_Exercise:_
Show all lines from the records below in which the string "baseline" is present.

(Stored data)
- Opening Delimiter -

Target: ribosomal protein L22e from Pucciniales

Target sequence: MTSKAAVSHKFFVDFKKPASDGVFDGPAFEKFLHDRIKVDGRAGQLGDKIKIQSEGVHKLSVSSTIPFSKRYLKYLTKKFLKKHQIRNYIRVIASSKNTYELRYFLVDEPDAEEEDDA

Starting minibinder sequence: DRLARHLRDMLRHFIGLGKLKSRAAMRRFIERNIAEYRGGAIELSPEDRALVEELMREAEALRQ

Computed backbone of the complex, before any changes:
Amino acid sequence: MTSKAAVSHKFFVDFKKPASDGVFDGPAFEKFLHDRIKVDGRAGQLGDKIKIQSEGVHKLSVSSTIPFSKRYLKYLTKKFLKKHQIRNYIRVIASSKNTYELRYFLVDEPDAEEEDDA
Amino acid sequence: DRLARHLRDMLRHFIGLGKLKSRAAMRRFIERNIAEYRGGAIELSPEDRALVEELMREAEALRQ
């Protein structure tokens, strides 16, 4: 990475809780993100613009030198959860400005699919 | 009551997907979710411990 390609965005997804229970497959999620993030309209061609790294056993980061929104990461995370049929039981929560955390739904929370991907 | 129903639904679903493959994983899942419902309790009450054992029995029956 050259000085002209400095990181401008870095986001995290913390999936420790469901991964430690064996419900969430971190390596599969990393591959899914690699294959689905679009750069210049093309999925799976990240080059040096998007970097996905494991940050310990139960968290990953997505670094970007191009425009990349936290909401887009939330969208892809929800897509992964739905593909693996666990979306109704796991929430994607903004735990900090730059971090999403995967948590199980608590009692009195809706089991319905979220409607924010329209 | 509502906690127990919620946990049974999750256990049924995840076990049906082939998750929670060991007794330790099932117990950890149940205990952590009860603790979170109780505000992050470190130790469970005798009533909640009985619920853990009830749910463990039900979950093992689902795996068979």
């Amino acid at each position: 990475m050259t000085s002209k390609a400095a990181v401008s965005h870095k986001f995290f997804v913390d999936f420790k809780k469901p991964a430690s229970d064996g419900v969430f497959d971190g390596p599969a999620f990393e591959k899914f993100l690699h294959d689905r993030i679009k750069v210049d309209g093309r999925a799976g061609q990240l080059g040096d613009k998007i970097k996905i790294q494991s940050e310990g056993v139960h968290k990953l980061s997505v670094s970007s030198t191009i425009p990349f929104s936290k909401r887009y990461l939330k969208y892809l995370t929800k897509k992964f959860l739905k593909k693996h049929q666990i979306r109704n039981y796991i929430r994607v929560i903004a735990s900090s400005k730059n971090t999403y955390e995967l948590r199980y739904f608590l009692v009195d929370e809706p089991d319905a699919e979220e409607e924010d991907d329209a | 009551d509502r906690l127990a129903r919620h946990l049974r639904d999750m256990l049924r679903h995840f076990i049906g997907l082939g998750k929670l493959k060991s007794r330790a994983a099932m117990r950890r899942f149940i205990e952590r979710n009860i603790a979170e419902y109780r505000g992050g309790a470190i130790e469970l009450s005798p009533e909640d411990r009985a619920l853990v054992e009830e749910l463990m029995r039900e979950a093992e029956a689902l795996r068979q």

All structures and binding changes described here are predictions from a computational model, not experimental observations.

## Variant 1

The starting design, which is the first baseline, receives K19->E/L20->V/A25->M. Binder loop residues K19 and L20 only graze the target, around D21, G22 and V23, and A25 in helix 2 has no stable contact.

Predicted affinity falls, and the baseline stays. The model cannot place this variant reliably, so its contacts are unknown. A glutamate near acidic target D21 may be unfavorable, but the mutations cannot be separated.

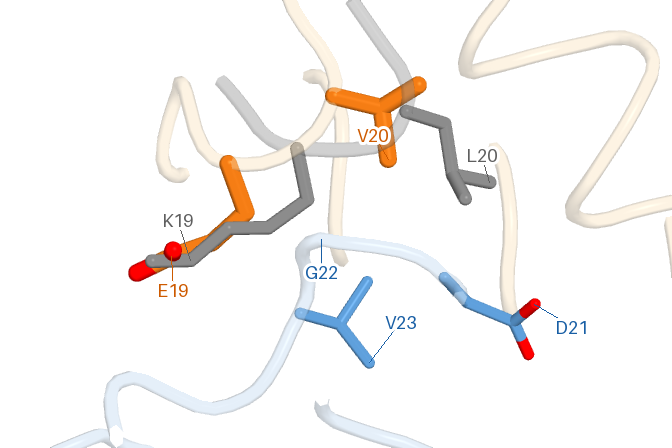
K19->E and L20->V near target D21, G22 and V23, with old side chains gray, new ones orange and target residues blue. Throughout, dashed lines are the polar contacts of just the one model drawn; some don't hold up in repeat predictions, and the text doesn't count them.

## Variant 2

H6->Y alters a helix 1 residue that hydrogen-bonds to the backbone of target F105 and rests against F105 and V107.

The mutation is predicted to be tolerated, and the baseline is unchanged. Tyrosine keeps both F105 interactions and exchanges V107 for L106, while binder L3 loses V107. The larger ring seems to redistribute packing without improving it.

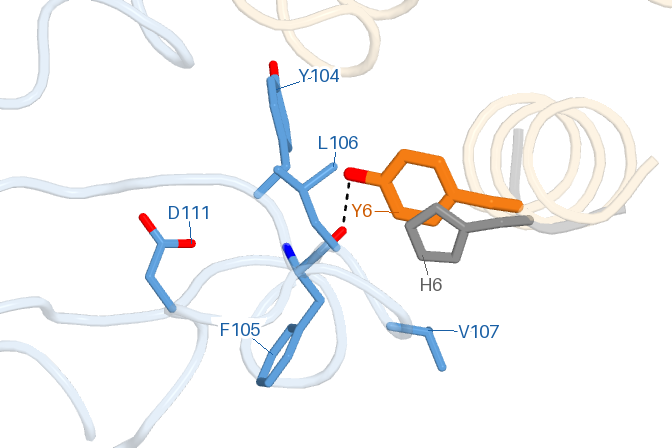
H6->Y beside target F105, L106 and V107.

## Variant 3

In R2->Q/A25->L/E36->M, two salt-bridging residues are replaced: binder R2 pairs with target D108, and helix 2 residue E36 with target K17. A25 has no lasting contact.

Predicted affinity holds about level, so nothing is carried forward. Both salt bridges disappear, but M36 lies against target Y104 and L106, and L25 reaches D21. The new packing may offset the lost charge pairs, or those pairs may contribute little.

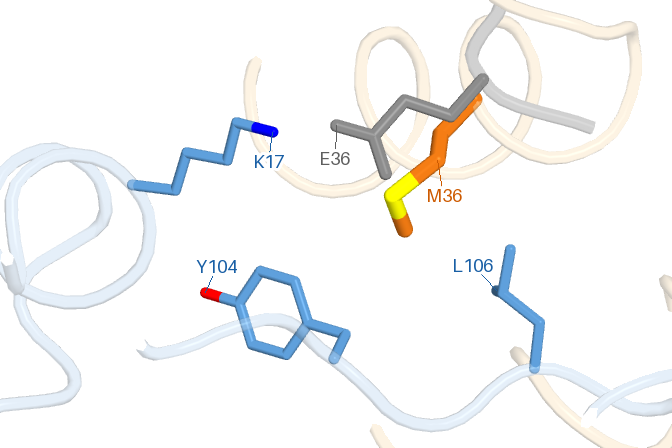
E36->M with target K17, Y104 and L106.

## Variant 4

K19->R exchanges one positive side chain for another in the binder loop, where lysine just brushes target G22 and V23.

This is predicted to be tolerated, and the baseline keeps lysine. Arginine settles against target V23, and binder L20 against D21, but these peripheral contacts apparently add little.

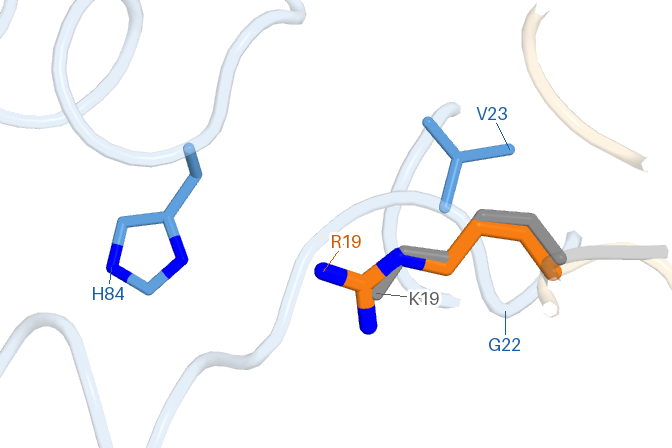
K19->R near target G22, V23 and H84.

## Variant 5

- Closing Delimiter -

_Result of this exercise:_
The starting design, which is the first baseline, receives K19->E/L20->V/A25->M. Binder loop residues K19 and L20 only graze the target, around D21, G22 and V23, and A25 in helix 2 has no stable contact.
Predicted affinity falls, and the baseline stays. The model cannot place this variant reliably, so its contacts are unknown. A glutamate near acidic target D21 may be unfavorable, but the mutations cannot be separated.
The mutation is predicted to be tolerated, and the baseline is unchanged. Tyrosine keeps both F105 interactions and exchanges V107 for L106, while binder L3 loses V107. The larger ring seems to redistribute packing without improving it.
This is predicted to be tolerated, and the baseline keeps lysine. Arginine settles against target V23, and binder L20 against D21, but these peripheral contacts apparently add little.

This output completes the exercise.